Find all lines in the records that include the word "variant", and copy them out.

*** Dataset excerpts ***

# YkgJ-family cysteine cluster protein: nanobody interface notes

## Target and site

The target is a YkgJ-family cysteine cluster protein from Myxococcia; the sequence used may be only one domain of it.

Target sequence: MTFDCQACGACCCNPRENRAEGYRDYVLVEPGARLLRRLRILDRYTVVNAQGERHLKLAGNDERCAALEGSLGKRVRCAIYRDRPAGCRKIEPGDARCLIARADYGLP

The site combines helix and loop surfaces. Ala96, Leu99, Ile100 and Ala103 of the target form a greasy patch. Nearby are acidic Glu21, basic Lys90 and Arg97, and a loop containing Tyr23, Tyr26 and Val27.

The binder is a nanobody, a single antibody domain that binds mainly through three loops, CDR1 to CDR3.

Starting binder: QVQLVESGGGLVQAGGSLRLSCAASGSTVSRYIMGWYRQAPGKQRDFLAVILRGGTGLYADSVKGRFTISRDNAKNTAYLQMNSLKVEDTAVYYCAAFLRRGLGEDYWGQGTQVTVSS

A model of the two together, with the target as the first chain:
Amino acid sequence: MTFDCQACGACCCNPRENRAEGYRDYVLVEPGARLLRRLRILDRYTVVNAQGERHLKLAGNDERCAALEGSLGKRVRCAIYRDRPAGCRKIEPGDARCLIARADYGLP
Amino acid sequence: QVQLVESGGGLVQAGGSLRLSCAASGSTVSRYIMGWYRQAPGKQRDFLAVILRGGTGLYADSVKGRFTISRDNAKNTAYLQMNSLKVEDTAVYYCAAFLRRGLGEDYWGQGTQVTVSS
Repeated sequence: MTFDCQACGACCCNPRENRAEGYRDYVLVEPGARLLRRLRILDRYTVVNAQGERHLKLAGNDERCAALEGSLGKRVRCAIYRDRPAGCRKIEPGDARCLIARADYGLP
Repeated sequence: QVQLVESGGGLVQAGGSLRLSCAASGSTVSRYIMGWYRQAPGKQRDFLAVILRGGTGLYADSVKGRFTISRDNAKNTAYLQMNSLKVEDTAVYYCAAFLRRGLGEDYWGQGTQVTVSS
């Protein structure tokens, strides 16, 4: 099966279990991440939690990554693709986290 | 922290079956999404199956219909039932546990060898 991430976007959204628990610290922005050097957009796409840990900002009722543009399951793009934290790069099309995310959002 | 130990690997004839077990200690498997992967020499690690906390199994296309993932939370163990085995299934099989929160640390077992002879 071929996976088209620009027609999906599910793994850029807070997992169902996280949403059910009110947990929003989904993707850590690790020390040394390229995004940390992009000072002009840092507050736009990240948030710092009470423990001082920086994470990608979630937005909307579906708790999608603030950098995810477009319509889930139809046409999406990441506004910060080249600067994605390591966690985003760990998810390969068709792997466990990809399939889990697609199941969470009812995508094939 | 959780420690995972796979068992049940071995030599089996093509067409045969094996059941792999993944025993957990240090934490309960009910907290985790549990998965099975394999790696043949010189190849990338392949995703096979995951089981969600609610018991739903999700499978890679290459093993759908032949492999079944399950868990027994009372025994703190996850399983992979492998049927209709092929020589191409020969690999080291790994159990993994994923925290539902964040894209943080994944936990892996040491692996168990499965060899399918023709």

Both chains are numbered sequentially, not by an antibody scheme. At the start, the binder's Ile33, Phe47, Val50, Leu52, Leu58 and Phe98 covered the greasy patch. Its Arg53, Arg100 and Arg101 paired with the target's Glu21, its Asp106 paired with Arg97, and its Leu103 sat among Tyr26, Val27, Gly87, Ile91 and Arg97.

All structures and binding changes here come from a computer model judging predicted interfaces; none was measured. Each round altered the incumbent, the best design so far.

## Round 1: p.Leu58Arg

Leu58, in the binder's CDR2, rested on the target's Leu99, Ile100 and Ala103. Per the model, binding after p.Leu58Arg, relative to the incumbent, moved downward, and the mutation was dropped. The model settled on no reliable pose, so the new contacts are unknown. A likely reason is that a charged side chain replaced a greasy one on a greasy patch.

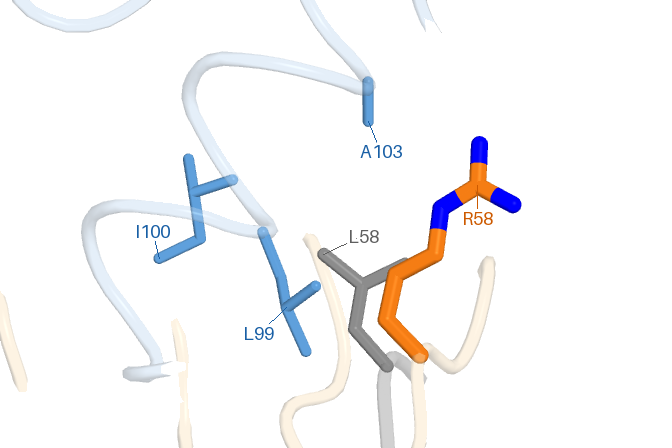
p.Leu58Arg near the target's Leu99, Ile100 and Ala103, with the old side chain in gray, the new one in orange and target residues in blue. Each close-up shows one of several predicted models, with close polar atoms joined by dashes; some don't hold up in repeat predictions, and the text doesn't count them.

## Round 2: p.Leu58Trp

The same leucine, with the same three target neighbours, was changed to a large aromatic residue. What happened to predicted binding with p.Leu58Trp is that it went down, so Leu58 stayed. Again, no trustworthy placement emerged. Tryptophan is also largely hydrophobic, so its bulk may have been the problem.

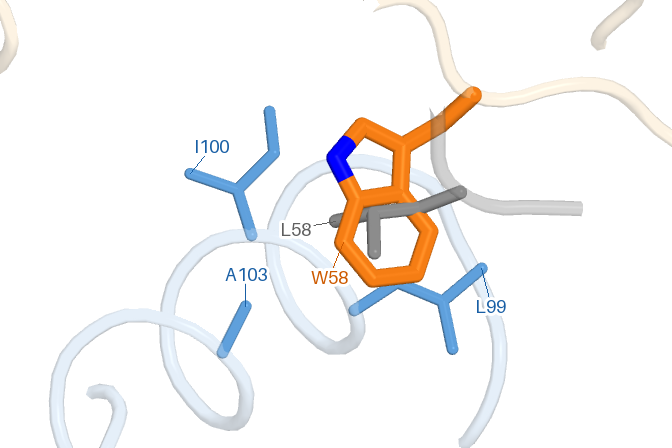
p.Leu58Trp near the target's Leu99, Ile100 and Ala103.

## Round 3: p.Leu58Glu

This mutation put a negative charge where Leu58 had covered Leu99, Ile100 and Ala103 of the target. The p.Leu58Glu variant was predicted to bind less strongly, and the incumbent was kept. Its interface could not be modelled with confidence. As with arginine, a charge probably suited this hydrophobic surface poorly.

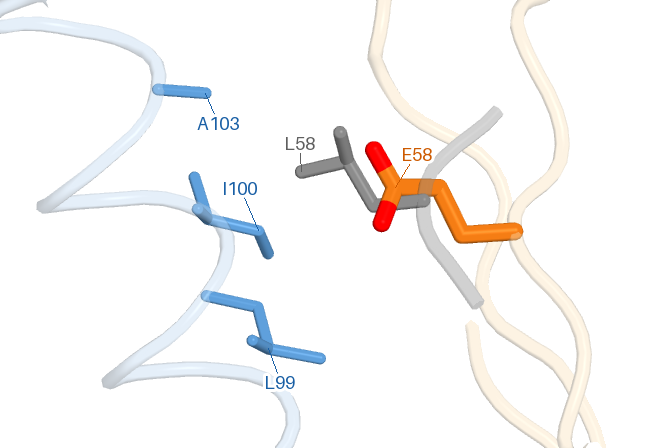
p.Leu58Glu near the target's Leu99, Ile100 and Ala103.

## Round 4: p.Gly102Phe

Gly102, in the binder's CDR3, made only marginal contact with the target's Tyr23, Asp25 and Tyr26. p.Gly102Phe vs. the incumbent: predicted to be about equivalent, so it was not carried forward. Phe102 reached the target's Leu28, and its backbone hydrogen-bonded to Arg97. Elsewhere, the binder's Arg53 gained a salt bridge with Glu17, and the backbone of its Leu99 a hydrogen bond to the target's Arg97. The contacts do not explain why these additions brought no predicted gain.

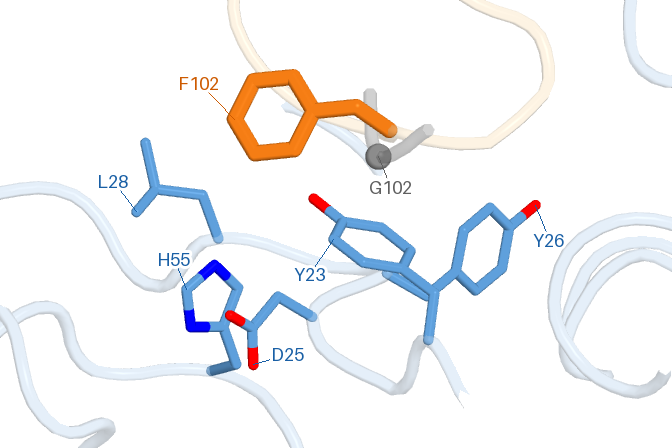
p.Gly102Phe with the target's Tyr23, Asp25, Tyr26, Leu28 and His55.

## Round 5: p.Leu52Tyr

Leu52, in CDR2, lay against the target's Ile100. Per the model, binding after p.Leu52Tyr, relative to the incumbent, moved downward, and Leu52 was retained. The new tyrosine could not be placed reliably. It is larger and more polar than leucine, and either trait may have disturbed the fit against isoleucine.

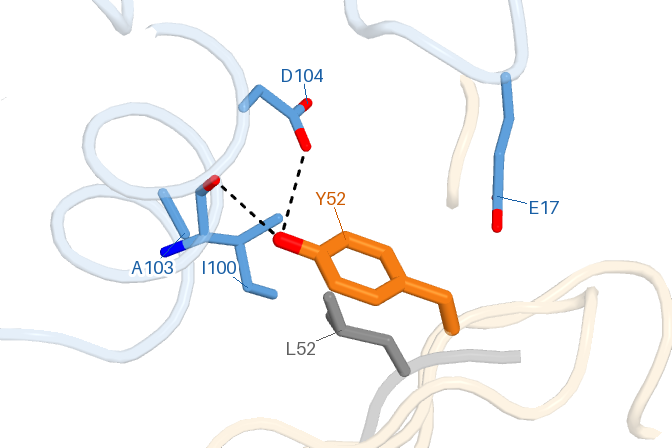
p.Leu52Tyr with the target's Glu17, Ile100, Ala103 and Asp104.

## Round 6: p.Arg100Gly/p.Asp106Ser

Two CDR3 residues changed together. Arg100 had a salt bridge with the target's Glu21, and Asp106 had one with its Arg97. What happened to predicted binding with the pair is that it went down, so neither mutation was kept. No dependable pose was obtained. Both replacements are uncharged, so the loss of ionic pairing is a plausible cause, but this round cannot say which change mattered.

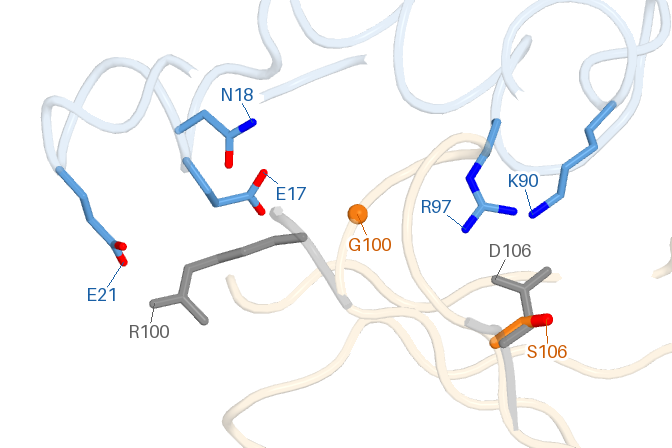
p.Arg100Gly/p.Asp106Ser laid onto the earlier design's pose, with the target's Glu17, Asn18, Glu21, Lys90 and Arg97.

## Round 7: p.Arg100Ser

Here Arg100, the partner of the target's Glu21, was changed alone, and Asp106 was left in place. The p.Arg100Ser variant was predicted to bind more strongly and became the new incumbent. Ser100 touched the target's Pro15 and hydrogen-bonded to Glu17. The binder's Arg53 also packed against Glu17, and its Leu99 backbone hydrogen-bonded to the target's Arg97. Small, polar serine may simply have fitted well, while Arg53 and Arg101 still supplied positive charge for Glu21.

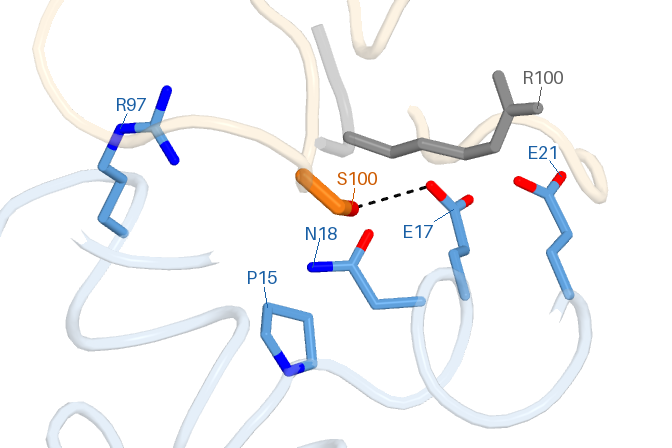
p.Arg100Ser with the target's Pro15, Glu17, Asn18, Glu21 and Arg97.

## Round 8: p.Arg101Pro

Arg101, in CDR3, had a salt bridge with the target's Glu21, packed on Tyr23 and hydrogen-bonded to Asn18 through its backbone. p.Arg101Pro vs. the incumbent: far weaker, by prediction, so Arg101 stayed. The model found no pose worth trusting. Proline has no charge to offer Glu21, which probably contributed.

***

(Final answer)
This mutation put a negative charge where Leu58 had covered Leu99, Ile100 and Ala103 of the target. The p.Leu58Glu variant was predicted to bind less strongly, and the incumbent was kept. Its interface could not be modelled with confidence. As with arginine, a charge probably suited this hydrophobic surface poorly.
Here Arg100, the partner of the target's Glu21, was changed alone, and Asp106 was left in place. The p.Arg100Ser variant was predicted to bind more strongly and became the new incumbent. Ser100 touched the target's Pro15 and hydrogen-bonded to Glu17. The binder's Arg53 also packed against Glu17, and its Leu99 backbone hydrogen-bonded to the target's Arg97. Small, polar serine may simply have fitted well, while Arg53 and Arg101 still supplied positive charge for Glu21.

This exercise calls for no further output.